I don't understand the implication in the boxed line or why $q$ is odd. In the mentioned proof of the fundamental group of $S^1$ the covering map was $p(s)=(\cos2 \pi s, \cos2 \pi s )$. i don't see how we can use the same covering map here. Any ideas what is the map $p$ here and how it gives the implication? thanks
(This is from Algebraic Topology by Hatcher, page 33)

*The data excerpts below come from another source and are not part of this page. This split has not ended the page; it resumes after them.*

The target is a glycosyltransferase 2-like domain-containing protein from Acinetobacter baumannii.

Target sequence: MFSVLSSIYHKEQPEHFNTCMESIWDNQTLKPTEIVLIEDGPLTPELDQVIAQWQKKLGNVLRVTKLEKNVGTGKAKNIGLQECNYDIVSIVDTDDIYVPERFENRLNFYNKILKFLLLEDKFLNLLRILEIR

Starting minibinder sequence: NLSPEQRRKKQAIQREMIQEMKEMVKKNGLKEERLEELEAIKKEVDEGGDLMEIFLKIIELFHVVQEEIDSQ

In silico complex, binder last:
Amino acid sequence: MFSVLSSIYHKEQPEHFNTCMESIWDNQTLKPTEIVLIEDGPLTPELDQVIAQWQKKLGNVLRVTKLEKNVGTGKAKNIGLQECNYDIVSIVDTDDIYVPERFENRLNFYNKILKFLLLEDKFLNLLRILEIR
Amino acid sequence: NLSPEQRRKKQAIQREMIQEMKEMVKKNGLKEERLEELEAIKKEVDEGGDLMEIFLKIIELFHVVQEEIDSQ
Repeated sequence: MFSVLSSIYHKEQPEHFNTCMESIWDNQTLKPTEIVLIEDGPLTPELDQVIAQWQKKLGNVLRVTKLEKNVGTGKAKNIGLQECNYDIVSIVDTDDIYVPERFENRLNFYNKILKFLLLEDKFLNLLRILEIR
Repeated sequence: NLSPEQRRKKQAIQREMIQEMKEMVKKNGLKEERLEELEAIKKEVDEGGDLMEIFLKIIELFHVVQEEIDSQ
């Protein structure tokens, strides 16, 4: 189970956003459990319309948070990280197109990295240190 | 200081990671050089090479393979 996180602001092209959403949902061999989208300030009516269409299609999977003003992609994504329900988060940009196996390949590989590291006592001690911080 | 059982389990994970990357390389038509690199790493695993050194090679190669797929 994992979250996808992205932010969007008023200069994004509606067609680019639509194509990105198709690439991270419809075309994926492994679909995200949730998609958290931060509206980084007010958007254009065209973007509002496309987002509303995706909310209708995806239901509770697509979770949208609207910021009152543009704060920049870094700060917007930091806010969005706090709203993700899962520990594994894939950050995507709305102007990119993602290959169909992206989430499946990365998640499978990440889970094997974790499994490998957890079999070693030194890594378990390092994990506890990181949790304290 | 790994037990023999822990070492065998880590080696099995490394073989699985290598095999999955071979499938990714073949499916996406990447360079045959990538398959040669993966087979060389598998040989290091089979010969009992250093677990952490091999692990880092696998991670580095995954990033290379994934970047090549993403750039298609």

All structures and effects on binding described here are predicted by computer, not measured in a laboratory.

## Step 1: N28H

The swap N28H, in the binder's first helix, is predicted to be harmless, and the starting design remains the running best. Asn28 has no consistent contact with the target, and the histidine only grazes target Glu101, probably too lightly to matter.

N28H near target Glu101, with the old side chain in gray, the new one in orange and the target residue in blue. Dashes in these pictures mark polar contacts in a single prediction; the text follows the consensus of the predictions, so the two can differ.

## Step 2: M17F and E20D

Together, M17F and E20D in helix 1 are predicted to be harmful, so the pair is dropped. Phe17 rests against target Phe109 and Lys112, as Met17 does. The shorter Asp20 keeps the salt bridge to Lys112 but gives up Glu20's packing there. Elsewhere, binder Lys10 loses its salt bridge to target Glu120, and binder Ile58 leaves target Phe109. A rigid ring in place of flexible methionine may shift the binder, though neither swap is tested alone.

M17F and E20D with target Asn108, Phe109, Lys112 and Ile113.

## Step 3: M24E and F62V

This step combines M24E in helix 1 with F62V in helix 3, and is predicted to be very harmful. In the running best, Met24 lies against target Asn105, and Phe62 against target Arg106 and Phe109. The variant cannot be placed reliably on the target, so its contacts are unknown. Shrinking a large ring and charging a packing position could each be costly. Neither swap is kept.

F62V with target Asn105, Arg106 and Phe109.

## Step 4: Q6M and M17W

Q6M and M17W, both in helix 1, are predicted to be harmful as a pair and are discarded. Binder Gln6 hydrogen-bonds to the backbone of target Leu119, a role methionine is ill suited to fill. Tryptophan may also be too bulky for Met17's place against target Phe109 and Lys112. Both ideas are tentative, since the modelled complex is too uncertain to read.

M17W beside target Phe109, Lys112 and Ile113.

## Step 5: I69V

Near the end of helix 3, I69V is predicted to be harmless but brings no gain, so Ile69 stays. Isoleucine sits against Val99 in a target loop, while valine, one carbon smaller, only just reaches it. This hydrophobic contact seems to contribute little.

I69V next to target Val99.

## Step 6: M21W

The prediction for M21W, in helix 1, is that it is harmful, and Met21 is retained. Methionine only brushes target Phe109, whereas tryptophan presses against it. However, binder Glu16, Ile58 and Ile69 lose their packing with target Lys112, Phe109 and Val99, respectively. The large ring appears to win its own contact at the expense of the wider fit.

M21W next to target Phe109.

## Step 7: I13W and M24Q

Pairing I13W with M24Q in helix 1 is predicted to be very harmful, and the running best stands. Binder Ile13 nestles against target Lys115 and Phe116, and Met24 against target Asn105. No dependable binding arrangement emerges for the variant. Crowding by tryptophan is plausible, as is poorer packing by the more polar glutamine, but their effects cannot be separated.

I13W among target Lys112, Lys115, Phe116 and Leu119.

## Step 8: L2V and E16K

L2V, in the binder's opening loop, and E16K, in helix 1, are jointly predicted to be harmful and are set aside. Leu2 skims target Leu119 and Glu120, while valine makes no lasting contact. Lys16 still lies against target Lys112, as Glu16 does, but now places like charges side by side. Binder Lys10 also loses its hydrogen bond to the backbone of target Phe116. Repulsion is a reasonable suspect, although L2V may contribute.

We have $p(s) = e^{2\pi i s}$. Therefore $h(t) = p \tilde{h}(t) = e^{2\pi i \tilde{h}(t)}$ and $$e^{2\pi i\tilde{h}(s+1/2)} = h(s+1/2) = -h(s) = e^{\pi i}e^{2\pi i\tilde{h}(s)} = e^{2\pi i\tilde{h}(s) + \pi i} .$$ This equation implies that $$2\pi i\tilde{h}(s+1/2) = 2\pi i\tilde{h}(s) + \pi i + 2k\pi i$$ for some $k \in \mathbb Z$. Hence $$\tilde{h}(s+1/2) = \tilde{h}(s) + 1/2 + k = \tilde{h}(s) + q/2$$ with $q = 2k+1$.
Edited on request:
Hatcher shows that $h$ represents $q$-times the standard generator of $\pi_1(S^1)$. Since $q$ is odd, we have $q \ne 0$, thus $h$ represents a non-zero element of $\pi_1(S^1)$. We conclude that $h$ is not nullhomotopic.